## Goal of the exercise
Return, from the data that follows, each line that holds the word "binding".

★ ★ ★ ★

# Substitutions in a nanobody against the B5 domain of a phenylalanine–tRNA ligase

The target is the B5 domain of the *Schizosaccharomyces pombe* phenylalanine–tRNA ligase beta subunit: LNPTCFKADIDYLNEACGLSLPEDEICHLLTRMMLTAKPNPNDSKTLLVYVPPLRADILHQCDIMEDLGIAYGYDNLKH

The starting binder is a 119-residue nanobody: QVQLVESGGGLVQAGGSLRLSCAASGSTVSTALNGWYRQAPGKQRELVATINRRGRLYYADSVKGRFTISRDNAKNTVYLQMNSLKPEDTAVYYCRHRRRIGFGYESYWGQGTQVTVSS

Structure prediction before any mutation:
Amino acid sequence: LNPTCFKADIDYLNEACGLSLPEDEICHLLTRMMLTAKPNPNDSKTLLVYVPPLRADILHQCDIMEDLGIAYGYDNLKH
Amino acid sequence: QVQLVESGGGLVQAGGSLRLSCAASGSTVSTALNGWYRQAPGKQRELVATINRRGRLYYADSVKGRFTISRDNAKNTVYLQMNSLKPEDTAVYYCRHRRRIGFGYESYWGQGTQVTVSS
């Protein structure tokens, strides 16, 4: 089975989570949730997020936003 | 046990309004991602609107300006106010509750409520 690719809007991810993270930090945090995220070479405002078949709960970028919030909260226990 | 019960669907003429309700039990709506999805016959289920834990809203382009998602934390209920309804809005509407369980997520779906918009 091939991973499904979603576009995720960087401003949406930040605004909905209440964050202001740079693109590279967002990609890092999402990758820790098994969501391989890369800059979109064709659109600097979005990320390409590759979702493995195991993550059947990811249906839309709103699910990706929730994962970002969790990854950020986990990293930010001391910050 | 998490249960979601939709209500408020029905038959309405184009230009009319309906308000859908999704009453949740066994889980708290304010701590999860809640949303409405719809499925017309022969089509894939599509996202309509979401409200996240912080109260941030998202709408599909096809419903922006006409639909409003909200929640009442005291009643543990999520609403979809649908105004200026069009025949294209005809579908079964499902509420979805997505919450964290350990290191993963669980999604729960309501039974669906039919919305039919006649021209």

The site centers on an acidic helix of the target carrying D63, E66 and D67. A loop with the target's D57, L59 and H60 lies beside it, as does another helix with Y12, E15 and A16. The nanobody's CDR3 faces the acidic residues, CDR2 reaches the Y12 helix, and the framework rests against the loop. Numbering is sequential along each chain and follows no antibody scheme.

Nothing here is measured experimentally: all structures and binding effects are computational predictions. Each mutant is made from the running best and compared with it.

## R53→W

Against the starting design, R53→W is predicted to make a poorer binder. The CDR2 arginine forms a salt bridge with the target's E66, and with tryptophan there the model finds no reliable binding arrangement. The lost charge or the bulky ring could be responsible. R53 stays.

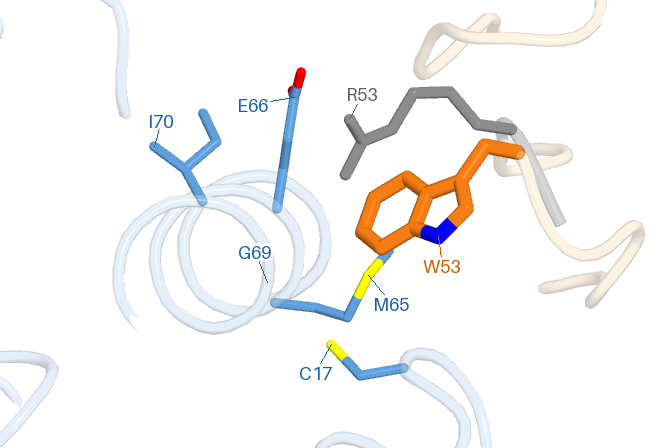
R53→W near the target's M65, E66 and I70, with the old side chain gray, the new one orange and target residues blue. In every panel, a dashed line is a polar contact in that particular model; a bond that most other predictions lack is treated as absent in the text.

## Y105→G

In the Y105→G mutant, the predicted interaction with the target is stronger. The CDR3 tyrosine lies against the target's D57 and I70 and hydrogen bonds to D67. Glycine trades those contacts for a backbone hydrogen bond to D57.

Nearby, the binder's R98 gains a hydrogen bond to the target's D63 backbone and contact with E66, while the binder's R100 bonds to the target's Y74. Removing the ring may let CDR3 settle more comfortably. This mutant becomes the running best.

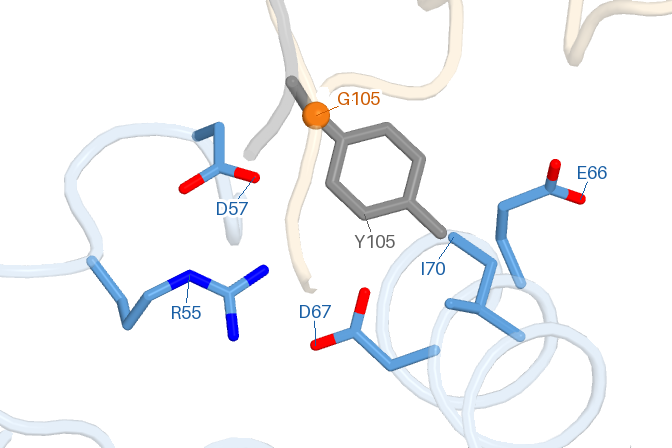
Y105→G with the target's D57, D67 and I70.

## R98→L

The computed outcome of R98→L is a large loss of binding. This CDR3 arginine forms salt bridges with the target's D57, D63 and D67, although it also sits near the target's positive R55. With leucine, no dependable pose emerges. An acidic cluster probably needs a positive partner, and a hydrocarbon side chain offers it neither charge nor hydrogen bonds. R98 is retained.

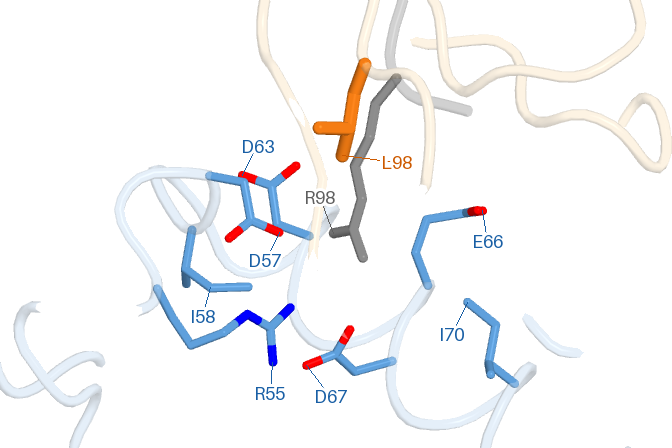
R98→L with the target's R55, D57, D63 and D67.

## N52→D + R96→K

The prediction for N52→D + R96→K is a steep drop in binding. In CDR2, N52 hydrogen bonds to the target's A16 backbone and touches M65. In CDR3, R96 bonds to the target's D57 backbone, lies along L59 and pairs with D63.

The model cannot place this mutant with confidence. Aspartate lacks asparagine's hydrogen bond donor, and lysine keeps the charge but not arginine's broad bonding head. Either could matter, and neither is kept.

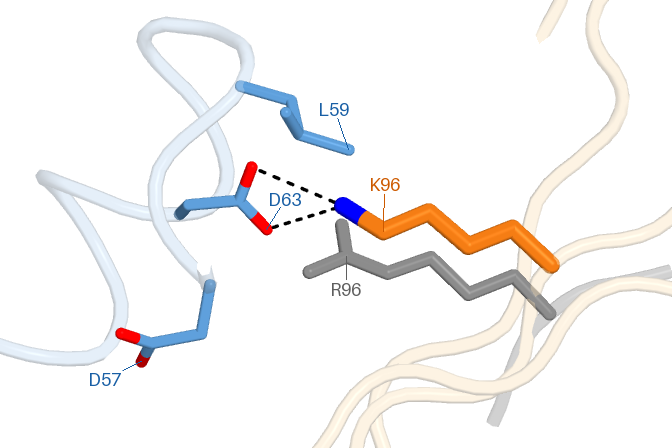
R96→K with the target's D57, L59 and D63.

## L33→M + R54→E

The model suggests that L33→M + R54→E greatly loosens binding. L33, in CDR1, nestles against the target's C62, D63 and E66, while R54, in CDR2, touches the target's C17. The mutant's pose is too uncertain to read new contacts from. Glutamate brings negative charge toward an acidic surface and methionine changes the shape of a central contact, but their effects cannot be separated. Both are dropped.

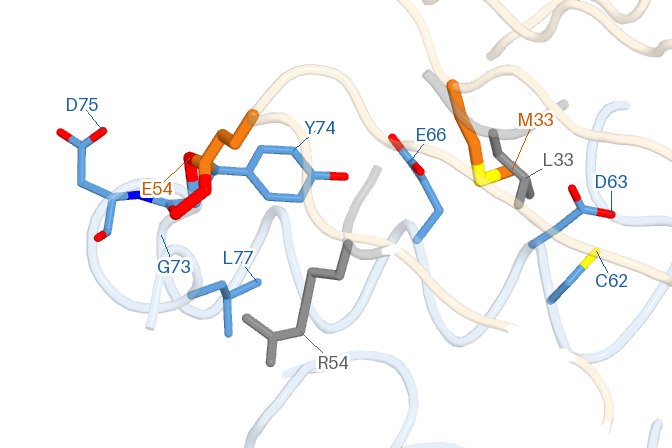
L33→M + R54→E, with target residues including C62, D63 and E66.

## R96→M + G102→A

★ ★ ★ ★

## Written reply
Nothing here is measured experimentally: all structures and binding effects are computational predictions. Each mutant is made from the running best and compared with it.
Against the starting design, R53→W is predicted to make a poorer binder. The CDR2 arginine forms a salt bridge with the target's E66, and with tryptophan there the model finds no reliable binding arrangement. The lost charge or the bulky ring could be responsible. R53 stays.
The computed outcome of R98→L is a large loss of binding. This CDR3 arginine forms salt bridges with the target's D57, D63 and D67, although it also sits near the target's positive R55. With leucine, no dependable pose emerges. An acidic cluster probably needs a positive partner, and a hydrocarbon side chain offers it neither charge nor hydrogen bonds. R98 is retained.
The prediction for N52→D + R96→K is a steep drop in binding. In CDR2, N52 hydrogen bonds to the target's A16 backbone and touches M65. In CDR3, R96 bonds to the target's D57 backbone, lies along L59 and pairs with D63.
The model suggests that L33→M + R54→E greatly loosens binding. L33, in CDR1, nestles against the target's C62, D63 and E66, while R54, in CDR2, touches the target's C17. The mutant's pose is too uncertain to read new contacts from. Glutamate brings negative charge toward an acidic surface and methionine changes the shape of a central contact, but their effects cannot be separated. Both are dropped.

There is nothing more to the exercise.